Daniel Palka (OF, Chicago White Sox) – I feel conflicted in writing this, as I actually do kind of love Palka and his massive barrel rate. I don’t think he’s going to get bumped out directly to make room for Eloy, but he’s going to fend off Nicky Delmonico and Leury Garcia for playing time (like it or not, Adam Engel is pretty safe in CF). While Palka’s the best of the bunch, it’s looking like he’ll likely get platooned, cutting into his likelihood of 30 tates. After hitting just .171 with a 40% K this Spring, it’s certainly more justified. If you don’t cut him in 12-team formats or shallow 15-teamers, we may need to send you to Palkaholics Panonymous.

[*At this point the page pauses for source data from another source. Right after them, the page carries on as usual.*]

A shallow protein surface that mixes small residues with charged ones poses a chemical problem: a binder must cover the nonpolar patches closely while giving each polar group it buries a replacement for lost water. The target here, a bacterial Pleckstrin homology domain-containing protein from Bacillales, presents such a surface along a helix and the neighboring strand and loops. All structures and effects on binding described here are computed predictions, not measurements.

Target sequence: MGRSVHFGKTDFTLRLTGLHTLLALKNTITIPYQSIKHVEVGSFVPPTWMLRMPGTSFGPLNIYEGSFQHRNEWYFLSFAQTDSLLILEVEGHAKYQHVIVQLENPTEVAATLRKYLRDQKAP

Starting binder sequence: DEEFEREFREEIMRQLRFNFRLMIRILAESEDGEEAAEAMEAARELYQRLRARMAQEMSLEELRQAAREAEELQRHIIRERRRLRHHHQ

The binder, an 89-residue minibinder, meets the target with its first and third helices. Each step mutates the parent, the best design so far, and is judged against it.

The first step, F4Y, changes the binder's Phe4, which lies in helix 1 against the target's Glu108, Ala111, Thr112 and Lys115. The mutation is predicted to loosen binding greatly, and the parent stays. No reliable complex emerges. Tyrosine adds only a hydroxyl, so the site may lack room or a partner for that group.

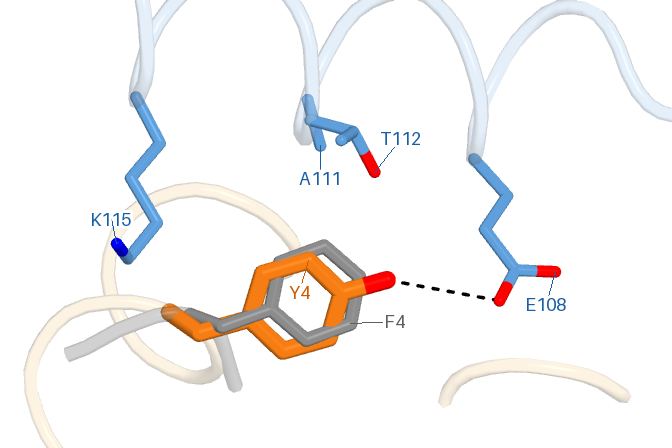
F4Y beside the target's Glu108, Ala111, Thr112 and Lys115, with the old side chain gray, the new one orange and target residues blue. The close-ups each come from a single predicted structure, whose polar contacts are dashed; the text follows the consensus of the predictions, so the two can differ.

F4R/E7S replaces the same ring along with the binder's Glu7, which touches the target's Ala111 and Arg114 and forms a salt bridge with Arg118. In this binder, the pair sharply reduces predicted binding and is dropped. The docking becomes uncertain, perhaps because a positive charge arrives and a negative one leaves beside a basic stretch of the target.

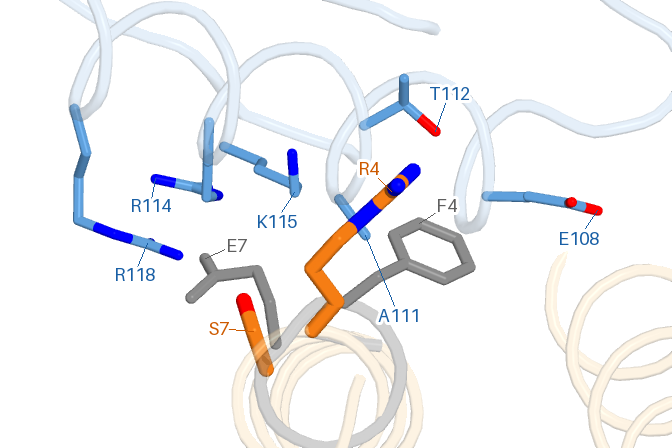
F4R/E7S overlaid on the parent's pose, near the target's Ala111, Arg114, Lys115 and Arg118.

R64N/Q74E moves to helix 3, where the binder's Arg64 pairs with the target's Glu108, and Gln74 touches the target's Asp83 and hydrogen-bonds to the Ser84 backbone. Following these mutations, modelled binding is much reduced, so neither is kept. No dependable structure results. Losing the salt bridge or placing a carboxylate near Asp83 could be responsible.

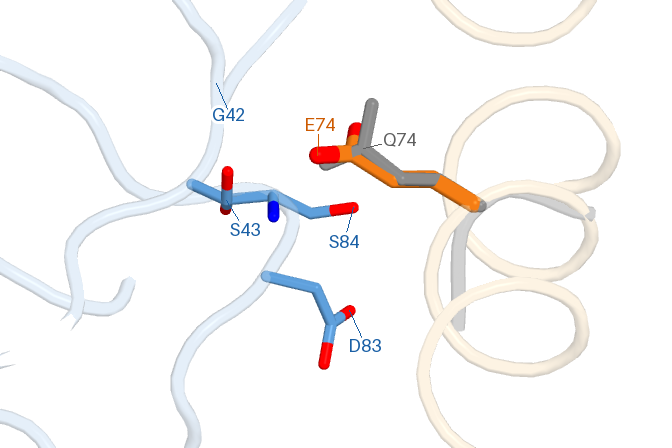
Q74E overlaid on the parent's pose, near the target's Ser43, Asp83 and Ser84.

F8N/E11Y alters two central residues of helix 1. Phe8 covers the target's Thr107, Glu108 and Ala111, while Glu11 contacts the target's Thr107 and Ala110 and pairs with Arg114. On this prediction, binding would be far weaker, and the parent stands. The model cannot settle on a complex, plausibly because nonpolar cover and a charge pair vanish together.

Ian Kinsler (2B, San Diego Padres) – Because he was demoted, I won’t put Luis Urías here, but I’ll put the one still in the majors here. While Tatis’s promotion doesn’t affect Kinsler directly, the 36-year-old is surely feeling the heat, as the Padres are clearly indicating they’re going with their best talent and I don’t expect Urías to be down for long. Sure, you can roll with Kinslayer now if you lack better options, or hope for a midseason trade, but there’s a fair chance that Urías returns in June or even May and that Kinsler will stick around solely to provide veteran leadership from the bench (and there’s no fantasy category for that). I’d drop him now in 12-team and 15-team formats for someone with more upside and/or long-term reliability.